On 29 March 1974, a group of farmers who were digging a water well just outside the city of Xi’an found about two meters deep a terracotta soldier the size of a real man, who seemed ready to fight, along with arrowheads and spears.
That statue was the first of thousands of others, an entire army, a faithful replica of the army that had allowed the great conqueror Qin Shi Huang to unify China.
Until then it was thought that his mausoleum was lost forever, but the unexpected discovery of the terracotta army, one of the most important archaeological discoveries in the world, allowed to shed light on an important aspect of Chinese history and art.

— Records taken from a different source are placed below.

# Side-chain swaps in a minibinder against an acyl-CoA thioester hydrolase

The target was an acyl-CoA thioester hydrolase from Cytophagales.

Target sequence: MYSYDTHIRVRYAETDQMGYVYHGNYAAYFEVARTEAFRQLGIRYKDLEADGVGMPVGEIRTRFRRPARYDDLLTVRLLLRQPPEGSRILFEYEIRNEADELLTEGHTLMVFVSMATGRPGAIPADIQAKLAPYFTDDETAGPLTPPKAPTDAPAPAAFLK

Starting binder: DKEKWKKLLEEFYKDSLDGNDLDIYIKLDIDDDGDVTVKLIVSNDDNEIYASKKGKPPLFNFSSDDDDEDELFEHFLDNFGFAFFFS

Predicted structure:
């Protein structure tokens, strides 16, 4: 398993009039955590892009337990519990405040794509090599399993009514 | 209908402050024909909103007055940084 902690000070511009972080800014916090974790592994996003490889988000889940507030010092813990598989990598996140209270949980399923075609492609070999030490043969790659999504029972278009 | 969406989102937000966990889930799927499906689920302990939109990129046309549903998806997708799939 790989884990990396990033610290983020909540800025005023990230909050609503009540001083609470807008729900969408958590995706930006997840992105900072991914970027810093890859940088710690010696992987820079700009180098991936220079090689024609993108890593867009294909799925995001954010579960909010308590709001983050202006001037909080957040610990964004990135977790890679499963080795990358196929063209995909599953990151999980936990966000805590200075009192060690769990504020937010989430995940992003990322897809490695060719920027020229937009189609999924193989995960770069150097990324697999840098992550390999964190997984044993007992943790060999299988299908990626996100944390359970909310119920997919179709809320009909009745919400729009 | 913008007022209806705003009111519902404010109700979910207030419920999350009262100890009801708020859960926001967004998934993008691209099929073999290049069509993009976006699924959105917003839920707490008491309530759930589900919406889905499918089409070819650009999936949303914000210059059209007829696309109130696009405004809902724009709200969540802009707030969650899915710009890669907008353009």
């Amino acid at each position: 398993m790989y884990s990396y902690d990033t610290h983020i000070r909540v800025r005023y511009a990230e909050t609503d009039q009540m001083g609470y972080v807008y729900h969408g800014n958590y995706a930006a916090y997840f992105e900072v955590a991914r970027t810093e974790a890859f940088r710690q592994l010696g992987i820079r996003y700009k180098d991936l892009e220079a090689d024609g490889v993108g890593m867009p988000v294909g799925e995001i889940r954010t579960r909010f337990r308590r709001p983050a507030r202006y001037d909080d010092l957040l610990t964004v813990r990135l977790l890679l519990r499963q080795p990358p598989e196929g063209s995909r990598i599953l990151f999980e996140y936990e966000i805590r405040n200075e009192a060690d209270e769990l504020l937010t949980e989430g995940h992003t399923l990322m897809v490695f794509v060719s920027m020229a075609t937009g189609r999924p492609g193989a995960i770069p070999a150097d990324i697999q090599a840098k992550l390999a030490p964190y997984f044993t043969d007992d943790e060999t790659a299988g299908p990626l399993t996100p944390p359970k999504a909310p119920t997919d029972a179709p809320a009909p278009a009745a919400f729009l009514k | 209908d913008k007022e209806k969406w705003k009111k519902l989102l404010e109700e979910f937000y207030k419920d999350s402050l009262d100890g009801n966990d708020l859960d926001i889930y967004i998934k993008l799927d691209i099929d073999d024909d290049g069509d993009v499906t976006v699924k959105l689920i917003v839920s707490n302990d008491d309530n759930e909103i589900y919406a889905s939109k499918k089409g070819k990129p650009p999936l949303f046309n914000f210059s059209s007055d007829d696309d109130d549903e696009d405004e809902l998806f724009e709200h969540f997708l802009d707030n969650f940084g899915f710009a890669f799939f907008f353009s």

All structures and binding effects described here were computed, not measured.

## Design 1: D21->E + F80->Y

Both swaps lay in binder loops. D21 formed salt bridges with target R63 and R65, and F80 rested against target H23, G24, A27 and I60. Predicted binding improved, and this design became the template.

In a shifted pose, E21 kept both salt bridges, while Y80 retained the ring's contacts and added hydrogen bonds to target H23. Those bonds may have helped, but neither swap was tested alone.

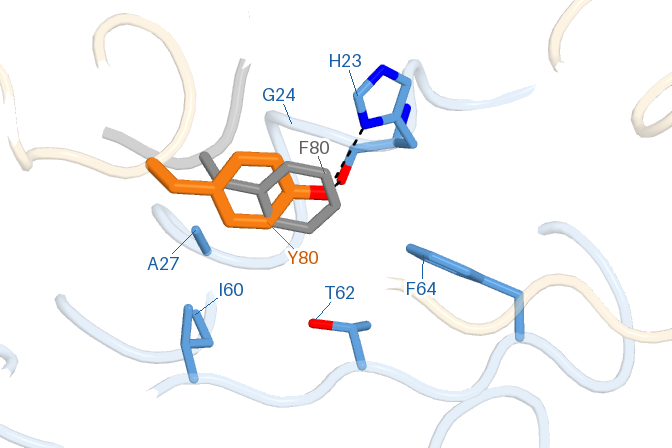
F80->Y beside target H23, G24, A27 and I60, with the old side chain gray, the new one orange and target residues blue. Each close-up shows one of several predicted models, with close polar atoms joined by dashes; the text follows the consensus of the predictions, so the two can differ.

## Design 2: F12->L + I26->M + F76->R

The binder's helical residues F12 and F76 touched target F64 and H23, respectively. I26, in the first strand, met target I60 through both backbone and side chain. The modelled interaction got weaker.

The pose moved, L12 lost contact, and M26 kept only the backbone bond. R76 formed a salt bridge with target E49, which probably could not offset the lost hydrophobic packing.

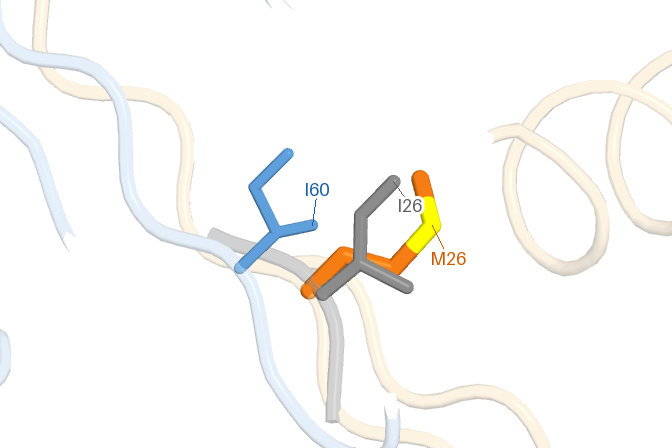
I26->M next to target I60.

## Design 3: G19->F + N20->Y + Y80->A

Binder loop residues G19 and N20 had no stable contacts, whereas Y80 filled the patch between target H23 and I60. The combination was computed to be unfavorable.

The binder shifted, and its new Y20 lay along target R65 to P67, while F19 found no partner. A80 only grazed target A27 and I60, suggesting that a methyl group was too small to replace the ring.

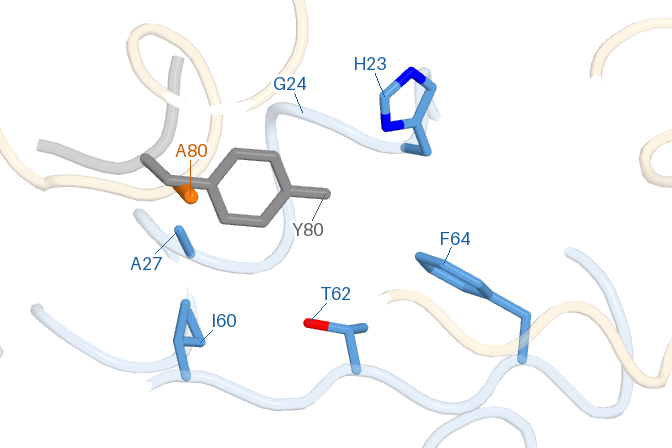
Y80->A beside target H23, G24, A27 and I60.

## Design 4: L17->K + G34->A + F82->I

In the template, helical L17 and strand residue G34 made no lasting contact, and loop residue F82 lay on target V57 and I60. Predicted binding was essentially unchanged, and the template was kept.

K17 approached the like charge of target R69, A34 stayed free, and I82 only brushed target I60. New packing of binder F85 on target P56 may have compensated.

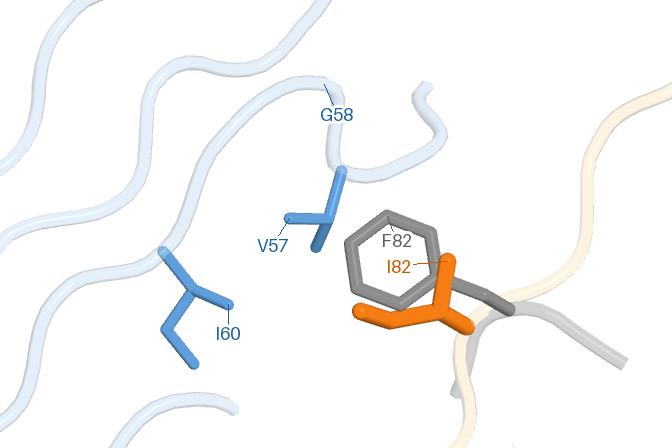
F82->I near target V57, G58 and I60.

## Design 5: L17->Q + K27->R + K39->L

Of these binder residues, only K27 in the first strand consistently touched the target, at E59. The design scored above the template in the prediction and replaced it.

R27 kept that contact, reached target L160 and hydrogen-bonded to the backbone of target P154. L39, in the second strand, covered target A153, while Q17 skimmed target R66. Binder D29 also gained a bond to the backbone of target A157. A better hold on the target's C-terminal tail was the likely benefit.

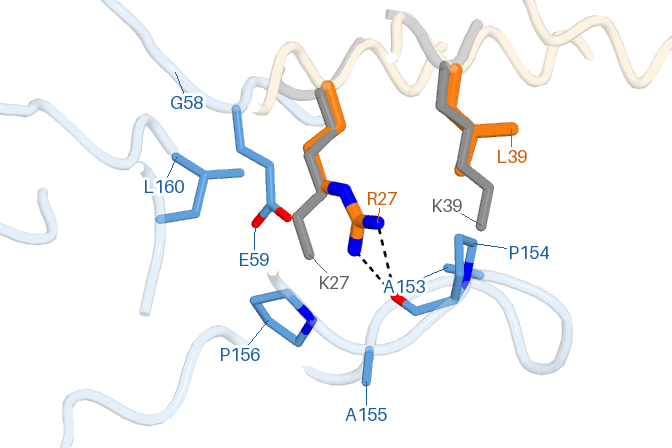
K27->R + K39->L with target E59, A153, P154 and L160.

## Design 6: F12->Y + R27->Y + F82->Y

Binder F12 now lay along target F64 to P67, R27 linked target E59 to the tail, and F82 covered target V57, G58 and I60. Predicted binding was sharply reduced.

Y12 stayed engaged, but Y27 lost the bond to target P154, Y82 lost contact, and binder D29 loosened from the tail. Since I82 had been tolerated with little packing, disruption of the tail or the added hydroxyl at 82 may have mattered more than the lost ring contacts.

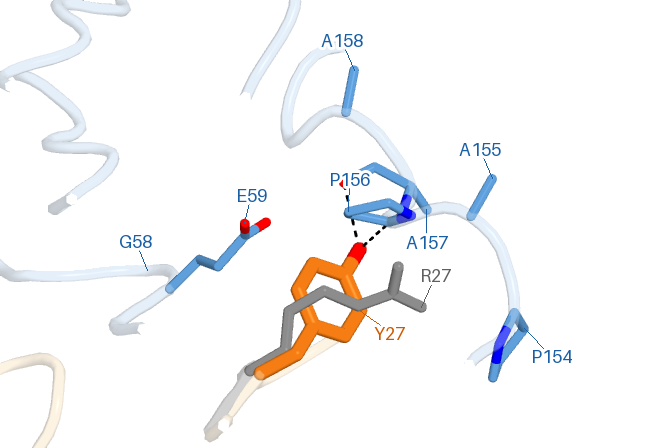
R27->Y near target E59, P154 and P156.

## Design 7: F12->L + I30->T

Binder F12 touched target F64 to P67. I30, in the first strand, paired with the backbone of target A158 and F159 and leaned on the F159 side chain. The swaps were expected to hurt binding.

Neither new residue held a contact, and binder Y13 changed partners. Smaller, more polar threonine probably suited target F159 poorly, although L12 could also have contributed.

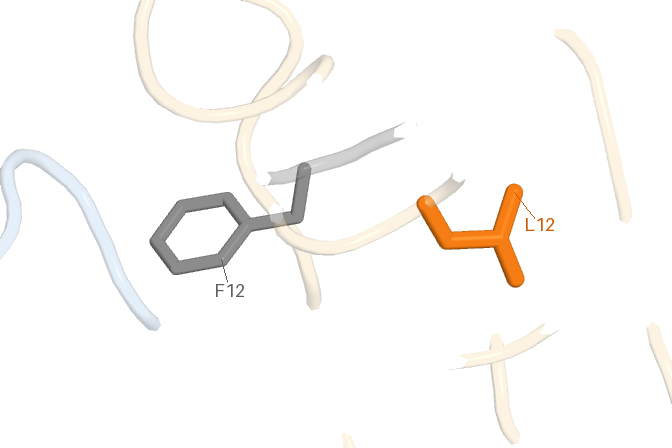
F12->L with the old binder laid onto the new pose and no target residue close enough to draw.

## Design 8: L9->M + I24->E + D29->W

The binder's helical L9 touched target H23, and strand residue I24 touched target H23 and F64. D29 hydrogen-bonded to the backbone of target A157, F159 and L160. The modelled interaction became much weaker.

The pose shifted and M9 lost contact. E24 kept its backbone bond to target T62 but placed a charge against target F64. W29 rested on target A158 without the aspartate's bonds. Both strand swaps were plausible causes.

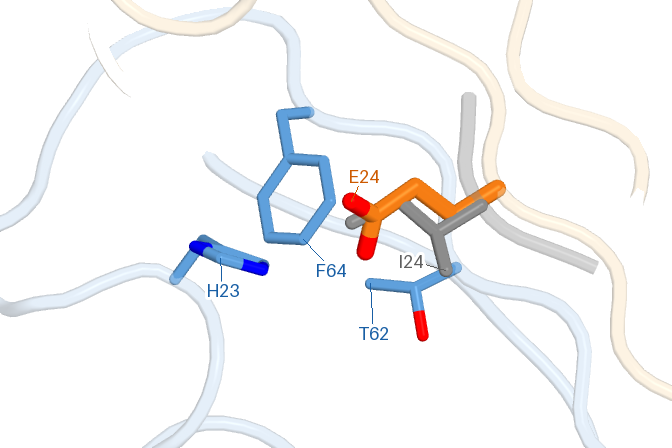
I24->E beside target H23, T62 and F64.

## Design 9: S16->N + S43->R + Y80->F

Whole platoons of life-size clay soldiers had the task of accompanying in the afterlife Qin Shi Huang (259 BC – 210 BC) himself, the first ruler of China to boast the title of “Emperor” because he unified the country, which was initially divided into several kingdoms.
Ying Zheng ascended the throne when he was only 13 years old. When he managed to unify various kingdoms, in 221 BC, he took the name of Qin Shi Huangdi, which means “first emperor of the Qin dynasty”. It was he who began the first construction of what would later become the Great Wall, as he proceeded to unify many administrative aspects (currency, weights, measures) of the kingdom, without ever neglecting the military strength of his army.
According to Sima Qian, historian of the court of the subsequent dynasty, Qin Shi Huang was worried about his earthly burial shortly after he ascended the throne: thus, 700,000 people participated in the construction works of the mausoleum, which lasted almost 40 years, and which left the unfinished business, due to the riots that took place a year after the death of the emperor himself.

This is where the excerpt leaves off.